-- SOURCE INFORMATION follows --
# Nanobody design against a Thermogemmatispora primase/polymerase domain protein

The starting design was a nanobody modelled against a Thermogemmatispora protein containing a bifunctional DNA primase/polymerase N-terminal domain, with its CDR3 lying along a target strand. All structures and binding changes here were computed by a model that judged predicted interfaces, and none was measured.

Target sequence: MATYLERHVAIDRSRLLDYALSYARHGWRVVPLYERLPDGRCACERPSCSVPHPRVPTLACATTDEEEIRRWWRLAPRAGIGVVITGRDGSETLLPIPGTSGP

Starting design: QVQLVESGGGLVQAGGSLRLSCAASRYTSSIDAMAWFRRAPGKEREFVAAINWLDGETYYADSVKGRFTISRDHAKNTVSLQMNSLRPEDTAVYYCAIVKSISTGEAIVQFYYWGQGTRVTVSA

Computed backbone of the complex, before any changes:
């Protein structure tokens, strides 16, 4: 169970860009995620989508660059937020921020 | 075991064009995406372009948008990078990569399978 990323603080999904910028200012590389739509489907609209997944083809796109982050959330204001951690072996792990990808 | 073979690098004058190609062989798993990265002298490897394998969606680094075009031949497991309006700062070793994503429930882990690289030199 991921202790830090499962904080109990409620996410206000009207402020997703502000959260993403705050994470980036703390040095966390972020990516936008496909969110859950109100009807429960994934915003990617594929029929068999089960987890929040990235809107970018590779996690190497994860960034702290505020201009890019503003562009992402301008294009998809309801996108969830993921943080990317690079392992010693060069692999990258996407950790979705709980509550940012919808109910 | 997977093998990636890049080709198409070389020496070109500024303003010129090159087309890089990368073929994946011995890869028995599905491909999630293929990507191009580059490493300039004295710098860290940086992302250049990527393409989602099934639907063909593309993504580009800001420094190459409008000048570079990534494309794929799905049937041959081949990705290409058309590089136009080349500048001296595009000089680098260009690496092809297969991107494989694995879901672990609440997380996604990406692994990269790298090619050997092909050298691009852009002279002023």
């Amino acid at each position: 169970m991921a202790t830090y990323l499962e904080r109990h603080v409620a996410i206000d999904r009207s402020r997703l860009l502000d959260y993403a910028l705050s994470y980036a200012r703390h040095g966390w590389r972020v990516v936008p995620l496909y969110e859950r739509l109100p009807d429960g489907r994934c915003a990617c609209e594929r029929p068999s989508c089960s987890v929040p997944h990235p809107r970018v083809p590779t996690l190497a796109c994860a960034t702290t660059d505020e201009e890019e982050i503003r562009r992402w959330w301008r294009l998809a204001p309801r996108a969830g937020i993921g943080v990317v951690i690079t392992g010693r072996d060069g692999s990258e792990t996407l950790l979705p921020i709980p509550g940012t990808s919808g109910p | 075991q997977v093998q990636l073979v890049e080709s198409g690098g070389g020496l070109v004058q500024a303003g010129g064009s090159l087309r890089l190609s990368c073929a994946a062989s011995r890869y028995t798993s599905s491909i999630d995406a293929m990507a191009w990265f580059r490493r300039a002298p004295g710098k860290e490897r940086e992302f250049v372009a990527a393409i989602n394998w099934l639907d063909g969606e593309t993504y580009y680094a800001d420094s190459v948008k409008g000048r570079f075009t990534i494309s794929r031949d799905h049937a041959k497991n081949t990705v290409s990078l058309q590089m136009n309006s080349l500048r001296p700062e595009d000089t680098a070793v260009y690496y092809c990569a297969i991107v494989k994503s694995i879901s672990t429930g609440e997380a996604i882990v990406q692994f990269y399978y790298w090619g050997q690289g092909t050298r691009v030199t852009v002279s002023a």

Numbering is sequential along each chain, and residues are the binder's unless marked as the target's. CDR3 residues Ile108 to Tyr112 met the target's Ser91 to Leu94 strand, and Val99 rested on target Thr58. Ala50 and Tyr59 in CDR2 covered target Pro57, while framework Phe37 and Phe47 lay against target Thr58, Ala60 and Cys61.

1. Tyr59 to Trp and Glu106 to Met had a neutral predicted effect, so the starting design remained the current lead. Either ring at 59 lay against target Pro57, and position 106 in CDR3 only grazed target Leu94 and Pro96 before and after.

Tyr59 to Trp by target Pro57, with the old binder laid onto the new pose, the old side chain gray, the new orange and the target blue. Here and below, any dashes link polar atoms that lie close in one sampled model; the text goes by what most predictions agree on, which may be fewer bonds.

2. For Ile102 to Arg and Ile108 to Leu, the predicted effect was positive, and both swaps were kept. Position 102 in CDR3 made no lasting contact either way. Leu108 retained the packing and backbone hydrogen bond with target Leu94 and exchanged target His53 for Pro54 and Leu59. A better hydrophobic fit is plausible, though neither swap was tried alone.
-- SOURCE INFORMATION concluded --
Return the records exactly, every line included.

# Nanobody design against a Thermogemmatispora primase/polymerase domain protein

The starting design was a nanobody modelled against a Thermogemmatispora protein containing a bifunctional DNA primase/polymerase N-terminal domain, with its CDR3 lying along a target strand. All structures and binding changes here were computed by a model that judged predicted interfaces, and none was measured.

Target sequence: MATYLERHVAIDRSRLLDYALSYARHGWRVVPLYERLPDGRCACERPSCSVPHPRVPTLACATTDEEEIRRWWRLAPRAGIGVVITGRDGSETLLPIPGTSGP

Starting design: QVQLVESGGGLVQAGGSLRLSCAASRYTSSIDAMAWFRRAPGKEREFVAAINWLDGETYYADSVKGRFTISRDHAKNTVSLQMNSLRPEDTAVYYCAIVKSISTGEAIVQFYYWGQGTRVTVSA

Computed backbone of the complex, before any changes:
């Protein structure tokens, strides 16, 4: 169970860009995620989508660059937020921020 | 075991064009995406372009948008990078990569399978 990323603080999904910028200012590389739509489907609209997944083809796109982050959330204001951690072996792990990808 | 073979690098004058190609062989798993990265002298490897394998969606680094075009031949497991309006700062070793994503429930882990690289030199 991921202790830090499962904080109990409620996410206000009207402020997703502000959260993403705050994470980036703390040095966390972020990516936008496909969110859950109100009807429960994934915003990617594929029929068999089960987890929040990235809107970018590779996690190497994860960034702290505020201009890019503003562009992402301008294009998809309801996108969830993921943080990317690079392992010693060069692999990258996407950790979705709980509550940012919808109910 | 997977093998990636890049080709198409070389020496070109500024303003010129090159087309890089990368073929994946011995890869028995599905491909999630293929990507191009580059490493300039004295710098860290940086992302250049990527393409989602099934639907063909593309993504580009800001420094190459409008000048570079990534494309794929799905049937041959081949990705290409058309590089136009080349500048001296595009000089680098260009690496092809297969991107494989694995879901672990609440997380996604990406692994990269790298090619050997092909050298691009852009002279002023």
């Amino acid at each position: 169970m991921a202790t830090y990323l499962e904080r109990h603080v409620a996410i206000d999904r009207s402020r997703l860009l502000d959260y993403a910028l705050s994470y980036a200012r703390h040095g966390w590389r972020v990516v936008p995620l496909y969110e859950r739509l109100p009807d429960g489907r994934c915003a990617c609209e594929r029929p068999s989508c089960s987890v929040p997944h990235p809107r970018v083809p590779t996690l190497a796109c994860a960034t702290t660059d505020e201009e890019e982050i503003r562009r992402w959330w301008r294009l998809a204001p309801r996108a969830g937020i993921g943080v990317v951690i690079t392992g010693r072996d060069g692999s990258e792990t996407l950790l979705p921020i709980p509550g940012t990808s919808g109910p | 075991q997977v093998q990636l073979v890049e080709s198409g690098g070389g020496l070109v004058q500024a303003g010129g064009s090159l087309r890089l190609s990368c073929a994946a062989s011995r890869y028995t798993s599905s491909i999630d995406a293929m990507a191009w990265f580059r490493r300039a002298p004295g710098k860290e490897r940086e992302f250049v372009a990527a393409i989602n394998w099934l639907d063909g969606e593309t993504y580009y680094a800001d420094s190459v948008k409008g000048r570079f075009t990534i494309s794929r031949d799905h049937a041959k497991n081949t990705v290409s990078l058309q590089m136009n309006s080349l500048r001296p700062e595009d000089t680098a070793v260009y690496y092809c990569a297969i991107v494989k994503s694995i879901s672990t429930g609440e997380a996604i882990v990406q692994f990269y399978y790298w090619g050997q690289g092909t050298r691009v030199t852009v002279s002023a």

Numbering is sequential along each chain, and residues are the binder's unless marked as the target's. CDR3 residues Ile108 to Tyr112 met the target's Ser91 to Leu94 strand, and Val99 rested on target Thr58. Ala50 and Tyr59 in CDR2 covered target Pro57, while framework Phe37 and Phe47 lay against target Thr58, Ala60 and Cys61.

1. Tyr59 to Trp and Glu106 to Met had a neutral predicted effect, so the starting design remained the current lead. Either ring at 59 lay against target Pro57, and position 106 in CDR3 only grazed target Leu94 and Pro96 before and after.

Tyr59 to Trp by target Pro57, with the old binder laid onto the new pose, the old side chain gray, the new orange and the target blue. Here and below, any dashes link polar atoms that lie close in one sampled model; the text goes by what most predictions agree on, which may be fewer bonds.

2. For Ile102 to Arg and Ile108 to Leu, the predicted effect was positive, and both swaps were kept. Position 102 in CDR3 made no lasting contact either way. Leu108 retained the packing and backbone hydrogen bond with target Leu94 and exchanged target His53 for Pro54 and Leu59. A better hydrophobic fit is plausible, though neither swap was tried alone.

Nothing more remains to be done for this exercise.